We're also very strong though. Even though we have our weak moments when we don't want to give up or try anymore. We push through it and try to survive one more day. Unfortunately some people find their escape through suicide. It's unfortunate because they could have found support meaning, people cared about them... someone would've helped them. Maybe no one was paying attention, or the person just wasn't expressing their pain. It isn't the person's fault though. They didn't wake up and say "Gee, I think I'll kill myself today". I've been suicidal, I've been so depressed I can't function in everyday life. I've been diagnosed with PTSD and Clinical Depression. I've spent time in a mental health hospital. I've been going through therapy on and off sense I was thirteen. I know what it's like. I'm not some judemental outsider looking in. I've been through it.Suicide is always sad. You have to be strong, yet selfish to do it. But then again, when you're going through unbearable pain sometimes it's okay to be selfish.

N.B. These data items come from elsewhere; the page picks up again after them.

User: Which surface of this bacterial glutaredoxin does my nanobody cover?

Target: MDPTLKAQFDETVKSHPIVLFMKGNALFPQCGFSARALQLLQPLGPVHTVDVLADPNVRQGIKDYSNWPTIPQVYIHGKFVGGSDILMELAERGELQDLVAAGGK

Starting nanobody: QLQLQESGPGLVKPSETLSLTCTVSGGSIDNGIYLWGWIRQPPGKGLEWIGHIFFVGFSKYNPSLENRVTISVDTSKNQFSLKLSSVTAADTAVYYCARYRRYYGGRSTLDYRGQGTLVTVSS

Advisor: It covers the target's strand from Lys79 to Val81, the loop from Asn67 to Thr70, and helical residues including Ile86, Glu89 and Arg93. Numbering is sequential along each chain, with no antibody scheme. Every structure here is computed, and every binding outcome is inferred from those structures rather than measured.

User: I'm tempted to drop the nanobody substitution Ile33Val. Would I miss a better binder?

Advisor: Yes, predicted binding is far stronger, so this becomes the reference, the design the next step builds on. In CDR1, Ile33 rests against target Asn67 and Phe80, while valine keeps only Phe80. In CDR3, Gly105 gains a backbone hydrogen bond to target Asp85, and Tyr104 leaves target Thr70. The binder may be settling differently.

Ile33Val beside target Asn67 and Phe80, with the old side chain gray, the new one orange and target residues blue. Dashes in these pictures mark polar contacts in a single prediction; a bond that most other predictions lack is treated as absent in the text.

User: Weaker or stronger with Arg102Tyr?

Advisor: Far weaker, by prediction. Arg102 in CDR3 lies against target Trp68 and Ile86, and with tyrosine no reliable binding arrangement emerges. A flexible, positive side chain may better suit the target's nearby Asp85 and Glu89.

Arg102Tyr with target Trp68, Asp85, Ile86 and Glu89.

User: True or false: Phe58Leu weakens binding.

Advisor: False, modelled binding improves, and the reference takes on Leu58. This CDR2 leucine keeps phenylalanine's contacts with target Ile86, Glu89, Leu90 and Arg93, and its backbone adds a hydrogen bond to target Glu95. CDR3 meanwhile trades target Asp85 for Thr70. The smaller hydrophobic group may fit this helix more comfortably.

Also, while, it wasn't our fault that we were abused, it is up to us how we heal. We can either blame everything on the abuser and the abuse, or we can take some personal responsibility. We can be responsible with how we handle ourselves after our abuse, we can be responsible for not letting it happen again. We can be responsible for taking care of ourselves. I've been through some bad stuff, not as bad as some, but bad enough. I know what everyone's going through, because I'm going through it. My boy friend has been pretty much constant abused in every form from about age five to about a year ago... he should either be homocidal or suicidal. He takes responsiblity for his part in things and he's a very motivated, positive person. I think all I'm trying to say is that, it's easier to deal with the abuse if you stop blaming your issues on someone/ something else and you take hold of the reigns yourself.

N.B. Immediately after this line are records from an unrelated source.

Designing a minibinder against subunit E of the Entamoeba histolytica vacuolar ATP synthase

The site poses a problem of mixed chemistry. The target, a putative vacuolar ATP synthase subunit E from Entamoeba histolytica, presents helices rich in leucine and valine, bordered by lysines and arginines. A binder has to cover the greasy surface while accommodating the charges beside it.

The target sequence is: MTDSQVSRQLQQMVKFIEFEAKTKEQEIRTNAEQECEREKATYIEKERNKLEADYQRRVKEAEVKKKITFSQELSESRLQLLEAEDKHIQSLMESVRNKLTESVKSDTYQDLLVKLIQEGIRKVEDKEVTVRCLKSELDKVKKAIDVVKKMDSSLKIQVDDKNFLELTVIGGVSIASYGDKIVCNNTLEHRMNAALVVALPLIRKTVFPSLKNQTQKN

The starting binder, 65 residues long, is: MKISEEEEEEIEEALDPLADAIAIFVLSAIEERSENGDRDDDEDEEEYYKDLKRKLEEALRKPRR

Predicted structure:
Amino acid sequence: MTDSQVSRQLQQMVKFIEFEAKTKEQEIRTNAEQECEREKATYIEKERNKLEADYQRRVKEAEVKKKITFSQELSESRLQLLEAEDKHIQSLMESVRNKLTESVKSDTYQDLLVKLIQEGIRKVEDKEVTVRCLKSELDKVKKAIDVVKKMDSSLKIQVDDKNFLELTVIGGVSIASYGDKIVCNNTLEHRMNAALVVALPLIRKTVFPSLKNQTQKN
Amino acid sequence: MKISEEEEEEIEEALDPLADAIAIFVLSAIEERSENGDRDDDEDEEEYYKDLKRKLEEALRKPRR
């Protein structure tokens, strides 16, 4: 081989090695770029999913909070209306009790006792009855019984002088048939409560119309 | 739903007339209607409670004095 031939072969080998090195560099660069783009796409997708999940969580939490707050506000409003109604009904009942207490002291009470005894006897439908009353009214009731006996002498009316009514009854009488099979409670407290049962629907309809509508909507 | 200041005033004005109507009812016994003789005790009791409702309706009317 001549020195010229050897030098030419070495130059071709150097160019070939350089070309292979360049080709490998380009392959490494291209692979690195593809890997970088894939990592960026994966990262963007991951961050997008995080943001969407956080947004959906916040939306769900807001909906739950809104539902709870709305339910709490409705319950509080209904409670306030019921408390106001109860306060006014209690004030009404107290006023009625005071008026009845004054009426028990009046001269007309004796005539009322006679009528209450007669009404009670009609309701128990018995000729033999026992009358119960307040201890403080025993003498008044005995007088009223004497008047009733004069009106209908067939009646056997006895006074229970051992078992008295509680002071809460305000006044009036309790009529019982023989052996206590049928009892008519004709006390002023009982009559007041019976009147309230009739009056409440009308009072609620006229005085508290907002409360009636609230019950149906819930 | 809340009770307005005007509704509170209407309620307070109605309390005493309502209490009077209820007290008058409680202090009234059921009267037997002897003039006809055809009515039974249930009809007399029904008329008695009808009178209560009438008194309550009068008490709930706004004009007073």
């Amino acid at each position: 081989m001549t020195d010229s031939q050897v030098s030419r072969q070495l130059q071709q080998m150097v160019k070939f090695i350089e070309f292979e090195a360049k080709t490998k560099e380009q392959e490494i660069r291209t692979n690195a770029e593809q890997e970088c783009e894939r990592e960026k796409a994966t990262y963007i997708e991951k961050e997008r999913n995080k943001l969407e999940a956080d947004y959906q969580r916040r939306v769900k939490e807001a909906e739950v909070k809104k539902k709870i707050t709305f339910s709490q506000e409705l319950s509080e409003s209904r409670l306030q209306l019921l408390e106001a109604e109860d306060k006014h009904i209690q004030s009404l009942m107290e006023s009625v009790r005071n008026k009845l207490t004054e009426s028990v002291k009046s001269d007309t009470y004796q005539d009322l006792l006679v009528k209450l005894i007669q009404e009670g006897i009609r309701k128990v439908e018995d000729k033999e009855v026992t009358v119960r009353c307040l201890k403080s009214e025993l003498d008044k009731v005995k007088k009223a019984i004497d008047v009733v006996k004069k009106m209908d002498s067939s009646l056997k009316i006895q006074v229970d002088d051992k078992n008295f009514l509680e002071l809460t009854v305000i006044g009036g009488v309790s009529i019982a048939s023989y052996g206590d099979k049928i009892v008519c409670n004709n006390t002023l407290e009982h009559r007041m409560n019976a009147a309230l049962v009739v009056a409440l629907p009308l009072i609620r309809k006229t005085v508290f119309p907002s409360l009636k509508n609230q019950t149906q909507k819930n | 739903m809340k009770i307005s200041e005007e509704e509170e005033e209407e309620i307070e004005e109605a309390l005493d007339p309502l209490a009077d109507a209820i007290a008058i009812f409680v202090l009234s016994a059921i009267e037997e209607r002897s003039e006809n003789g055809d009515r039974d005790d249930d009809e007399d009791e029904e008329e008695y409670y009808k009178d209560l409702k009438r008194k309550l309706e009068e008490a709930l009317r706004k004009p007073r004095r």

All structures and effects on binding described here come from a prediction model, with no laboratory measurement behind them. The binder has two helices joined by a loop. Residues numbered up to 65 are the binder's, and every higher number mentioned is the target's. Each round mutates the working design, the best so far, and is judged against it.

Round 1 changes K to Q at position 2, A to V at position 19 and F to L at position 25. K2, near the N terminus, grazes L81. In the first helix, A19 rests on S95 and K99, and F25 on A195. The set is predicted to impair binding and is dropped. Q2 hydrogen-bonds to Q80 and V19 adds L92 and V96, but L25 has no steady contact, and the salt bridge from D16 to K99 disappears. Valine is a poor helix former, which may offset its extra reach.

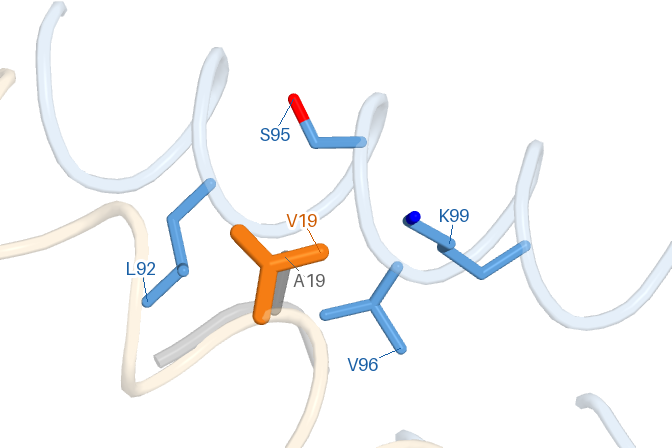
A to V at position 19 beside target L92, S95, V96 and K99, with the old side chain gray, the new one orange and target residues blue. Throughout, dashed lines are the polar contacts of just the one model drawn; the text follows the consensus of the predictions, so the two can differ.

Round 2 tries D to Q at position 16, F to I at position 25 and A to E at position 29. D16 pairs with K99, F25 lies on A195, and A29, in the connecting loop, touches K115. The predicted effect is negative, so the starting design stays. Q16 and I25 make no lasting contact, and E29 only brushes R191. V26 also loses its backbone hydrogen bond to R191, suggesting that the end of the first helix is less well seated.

It's unfortunate that everytime I post here, there is drama caused. I don't sugar coat things. I say exactly what I'm thinking. A lot of the time I just don't express myself adequately. I have trouble communicating, I always have. I have trouble finding the words to express myself. That's the main reason I resorted to cutting almost two years ago. I'm trying to communicate better. Sometimes I know what I'm trying to express and then when I verbalise it, or write it down, people get offended. It's quite frustrating. I know it's my problem... and normally when you are the only one thinking one way and everyone else is thinking another, you are the one who's wrong. I dunno why I have so much trouble communicating, but it's very frustrating.
I'll just try to refrain from posting, and just comment if I have something helpfull to say.